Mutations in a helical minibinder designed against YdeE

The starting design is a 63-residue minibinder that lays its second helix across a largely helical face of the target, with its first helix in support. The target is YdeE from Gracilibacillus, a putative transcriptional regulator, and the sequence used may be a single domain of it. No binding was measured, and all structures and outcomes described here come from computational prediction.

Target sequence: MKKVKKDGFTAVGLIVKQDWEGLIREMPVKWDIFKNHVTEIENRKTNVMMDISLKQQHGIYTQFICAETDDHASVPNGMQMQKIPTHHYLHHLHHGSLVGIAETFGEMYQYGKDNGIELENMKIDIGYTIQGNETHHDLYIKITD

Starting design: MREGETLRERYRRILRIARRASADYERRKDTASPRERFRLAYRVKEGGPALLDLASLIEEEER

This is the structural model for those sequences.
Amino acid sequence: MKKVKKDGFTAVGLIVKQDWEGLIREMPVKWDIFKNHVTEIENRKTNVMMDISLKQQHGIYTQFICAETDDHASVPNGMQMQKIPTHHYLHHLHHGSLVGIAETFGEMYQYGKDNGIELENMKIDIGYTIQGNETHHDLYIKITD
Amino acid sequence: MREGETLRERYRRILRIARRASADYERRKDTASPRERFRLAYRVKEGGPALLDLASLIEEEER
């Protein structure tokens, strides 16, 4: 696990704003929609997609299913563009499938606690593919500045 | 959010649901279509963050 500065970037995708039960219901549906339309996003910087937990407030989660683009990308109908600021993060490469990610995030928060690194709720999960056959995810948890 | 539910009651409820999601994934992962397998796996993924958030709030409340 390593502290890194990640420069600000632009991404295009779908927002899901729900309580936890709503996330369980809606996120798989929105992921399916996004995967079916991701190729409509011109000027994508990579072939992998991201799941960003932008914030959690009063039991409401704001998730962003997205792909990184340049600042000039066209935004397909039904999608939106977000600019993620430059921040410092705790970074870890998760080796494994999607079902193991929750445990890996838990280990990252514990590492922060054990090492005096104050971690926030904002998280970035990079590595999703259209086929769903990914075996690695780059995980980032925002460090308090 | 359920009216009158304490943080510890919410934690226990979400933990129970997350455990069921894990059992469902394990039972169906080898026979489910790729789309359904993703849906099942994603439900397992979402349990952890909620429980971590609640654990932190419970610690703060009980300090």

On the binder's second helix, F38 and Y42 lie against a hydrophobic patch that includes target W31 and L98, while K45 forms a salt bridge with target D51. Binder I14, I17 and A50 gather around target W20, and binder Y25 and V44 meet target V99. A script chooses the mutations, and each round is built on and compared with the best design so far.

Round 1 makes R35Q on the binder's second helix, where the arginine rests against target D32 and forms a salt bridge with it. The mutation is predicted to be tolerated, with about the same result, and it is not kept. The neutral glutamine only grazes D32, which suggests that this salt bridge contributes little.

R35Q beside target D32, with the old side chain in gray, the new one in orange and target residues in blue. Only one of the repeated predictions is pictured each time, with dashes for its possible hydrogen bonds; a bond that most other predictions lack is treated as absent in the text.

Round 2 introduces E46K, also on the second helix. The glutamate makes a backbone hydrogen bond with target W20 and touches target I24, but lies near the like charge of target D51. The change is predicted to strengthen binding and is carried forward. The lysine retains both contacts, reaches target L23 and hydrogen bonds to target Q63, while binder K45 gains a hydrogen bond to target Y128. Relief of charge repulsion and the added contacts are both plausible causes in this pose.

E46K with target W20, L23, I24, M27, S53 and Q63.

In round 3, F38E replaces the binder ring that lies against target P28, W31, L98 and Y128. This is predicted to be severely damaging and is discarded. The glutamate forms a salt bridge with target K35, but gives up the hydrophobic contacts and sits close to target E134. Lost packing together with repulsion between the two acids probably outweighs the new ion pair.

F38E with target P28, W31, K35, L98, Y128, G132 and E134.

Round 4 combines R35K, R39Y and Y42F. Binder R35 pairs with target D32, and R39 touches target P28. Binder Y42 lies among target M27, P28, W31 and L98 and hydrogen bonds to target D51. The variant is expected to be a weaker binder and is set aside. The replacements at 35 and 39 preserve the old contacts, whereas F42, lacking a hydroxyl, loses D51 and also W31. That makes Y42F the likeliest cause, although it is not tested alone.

● **Brief**
Say how many lines above hold the word "glutamate", giving only the count.

● **Final answer**
2